*** Extracted data
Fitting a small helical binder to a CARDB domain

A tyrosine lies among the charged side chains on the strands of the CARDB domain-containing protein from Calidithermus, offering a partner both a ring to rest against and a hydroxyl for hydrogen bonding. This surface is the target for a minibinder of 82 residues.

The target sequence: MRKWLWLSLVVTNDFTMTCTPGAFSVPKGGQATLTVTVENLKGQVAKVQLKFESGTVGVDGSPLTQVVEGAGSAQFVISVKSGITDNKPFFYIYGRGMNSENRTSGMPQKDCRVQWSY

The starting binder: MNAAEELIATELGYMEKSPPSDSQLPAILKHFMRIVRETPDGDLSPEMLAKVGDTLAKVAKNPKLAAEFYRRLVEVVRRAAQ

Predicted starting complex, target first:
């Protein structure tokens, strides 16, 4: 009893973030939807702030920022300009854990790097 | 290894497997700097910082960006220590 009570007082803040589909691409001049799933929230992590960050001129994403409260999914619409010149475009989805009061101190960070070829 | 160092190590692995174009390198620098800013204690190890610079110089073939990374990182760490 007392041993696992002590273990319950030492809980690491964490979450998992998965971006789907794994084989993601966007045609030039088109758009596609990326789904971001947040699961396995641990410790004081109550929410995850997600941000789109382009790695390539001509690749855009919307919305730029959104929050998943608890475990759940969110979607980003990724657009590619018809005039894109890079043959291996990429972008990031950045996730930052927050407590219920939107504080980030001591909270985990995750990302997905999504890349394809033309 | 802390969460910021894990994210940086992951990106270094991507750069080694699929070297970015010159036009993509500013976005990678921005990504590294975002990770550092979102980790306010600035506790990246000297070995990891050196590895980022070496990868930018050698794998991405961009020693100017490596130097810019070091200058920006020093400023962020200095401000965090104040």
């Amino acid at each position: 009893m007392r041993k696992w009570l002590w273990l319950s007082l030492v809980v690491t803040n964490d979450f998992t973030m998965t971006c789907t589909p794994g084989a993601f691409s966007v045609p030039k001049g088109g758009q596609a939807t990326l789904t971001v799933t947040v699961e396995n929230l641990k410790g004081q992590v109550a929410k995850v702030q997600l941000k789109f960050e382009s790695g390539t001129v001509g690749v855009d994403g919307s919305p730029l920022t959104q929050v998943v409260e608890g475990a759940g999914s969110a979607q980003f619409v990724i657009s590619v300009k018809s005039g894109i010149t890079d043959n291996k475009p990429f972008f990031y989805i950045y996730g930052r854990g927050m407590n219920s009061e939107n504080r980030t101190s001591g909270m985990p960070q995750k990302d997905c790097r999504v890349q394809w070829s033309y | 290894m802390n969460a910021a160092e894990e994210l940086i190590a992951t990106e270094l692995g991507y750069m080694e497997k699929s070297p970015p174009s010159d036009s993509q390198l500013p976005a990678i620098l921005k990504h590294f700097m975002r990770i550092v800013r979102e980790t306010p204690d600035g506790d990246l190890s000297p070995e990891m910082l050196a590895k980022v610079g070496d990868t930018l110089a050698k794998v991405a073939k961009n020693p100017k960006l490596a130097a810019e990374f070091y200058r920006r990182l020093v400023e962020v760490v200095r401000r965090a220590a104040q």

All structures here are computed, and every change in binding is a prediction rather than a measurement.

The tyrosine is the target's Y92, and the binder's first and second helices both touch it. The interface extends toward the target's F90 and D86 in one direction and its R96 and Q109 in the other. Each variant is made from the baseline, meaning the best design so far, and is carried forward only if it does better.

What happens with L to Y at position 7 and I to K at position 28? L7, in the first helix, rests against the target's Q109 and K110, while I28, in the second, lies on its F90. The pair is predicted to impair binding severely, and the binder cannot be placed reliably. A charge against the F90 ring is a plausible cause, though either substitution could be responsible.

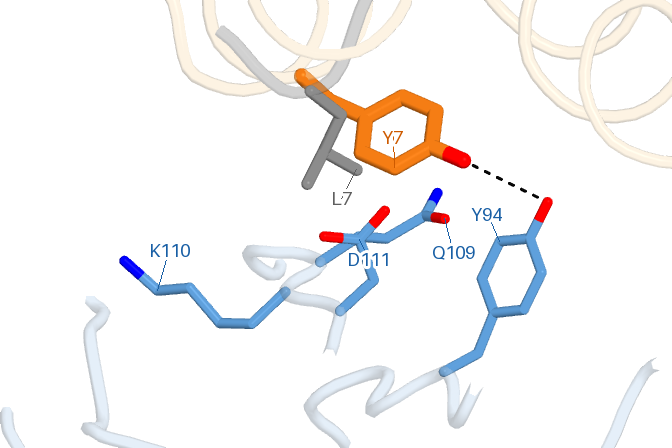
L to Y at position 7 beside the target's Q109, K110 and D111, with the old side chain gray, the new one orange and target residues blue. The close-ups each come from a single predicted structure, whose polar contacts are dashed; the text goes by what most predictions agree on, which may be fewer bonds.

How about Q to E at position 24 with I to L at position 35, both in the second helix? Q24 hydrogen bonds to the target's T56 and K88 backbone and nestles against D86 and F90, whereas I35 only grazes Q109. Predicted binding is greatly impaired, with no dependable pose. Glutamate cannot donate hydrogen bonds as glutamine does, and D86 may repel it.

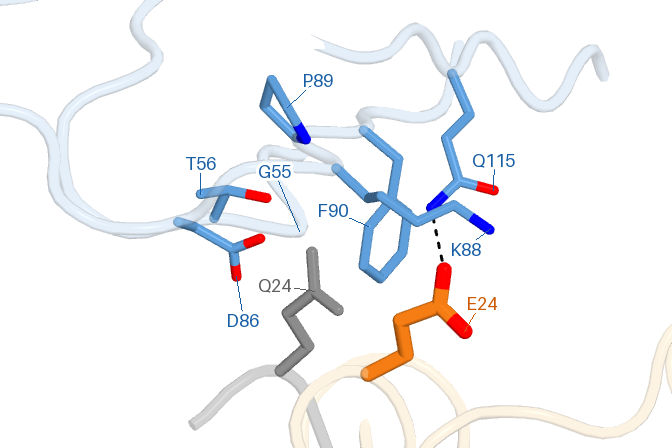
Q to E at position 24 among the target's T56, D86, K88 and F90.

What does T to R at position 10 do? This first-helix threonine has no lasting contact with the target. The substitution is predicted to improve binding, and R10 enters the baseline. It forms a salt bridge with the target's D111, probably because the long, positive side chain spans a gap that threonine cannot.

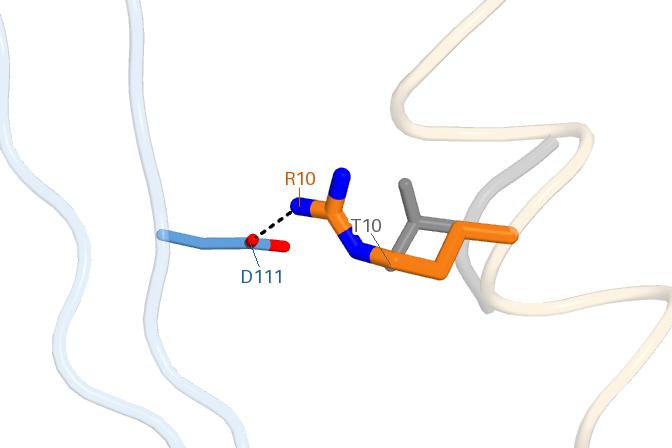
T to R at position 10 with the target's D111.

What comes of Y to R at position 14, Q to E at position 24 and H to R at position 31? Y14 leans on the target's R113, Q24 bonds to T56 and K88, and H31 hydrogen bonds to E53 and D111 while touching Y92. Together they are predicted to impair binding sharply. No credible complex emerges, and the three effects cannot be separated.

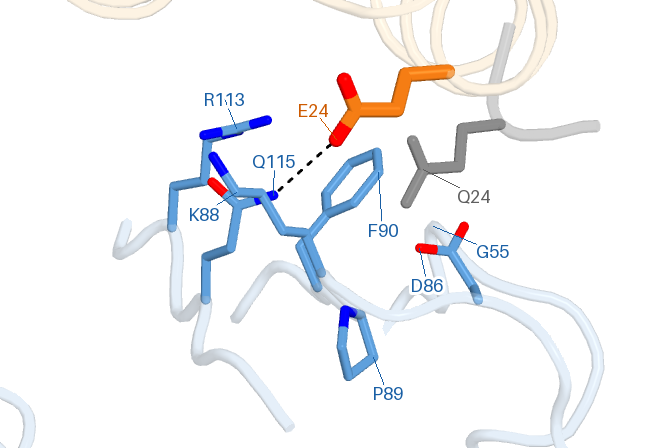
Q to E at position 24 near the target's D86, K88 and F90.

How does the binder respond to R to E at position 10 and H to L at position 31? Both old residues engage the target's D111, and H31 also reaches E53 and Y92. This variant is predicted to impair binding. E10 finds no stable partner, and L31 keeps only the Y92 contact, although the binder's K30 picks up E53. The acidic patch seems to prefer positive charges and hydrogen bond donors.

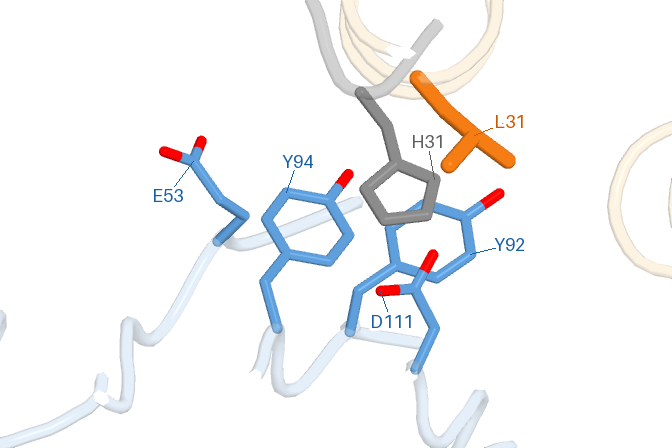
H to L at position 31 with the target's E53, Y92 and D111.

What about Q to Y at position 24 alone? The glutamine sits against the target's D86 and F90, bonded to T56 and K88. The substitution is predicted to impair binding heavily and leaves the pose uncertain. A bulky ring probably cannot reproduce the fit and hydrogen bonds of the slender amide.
******
Nothing but the lines from the one that contains "Q to E at position 24 near" through the last line of the records belongs in the answer, reproduced exactly, with no pictures.

Q to E at position 24 near the target's D86, K88 and F90.

How does the binder respond to R to E at position 10 and H to L at position 31? Both old residues engage the target's D111, and H31 also reaches E53 and Y92. This variant is predicted to impair binding. E10 finds no stable partner, and L31 keeps only the Y92 contact, although the binder's K30 picks up E53. The acidic patch seems to prefer positive charges and hydrogen bond donors.

H to L at position 31 with the target's E53, Y92 and D111.

What about Q to Y at position 24 alone? The glutamine sits against the target's D86 and F90, bonded to T56 and K88. The substitution is predicted to impair binding heavily and leaves the pose uncertain. A bulky ring probably cannot reproduce the fit and hydrogen bonds of the slender amide.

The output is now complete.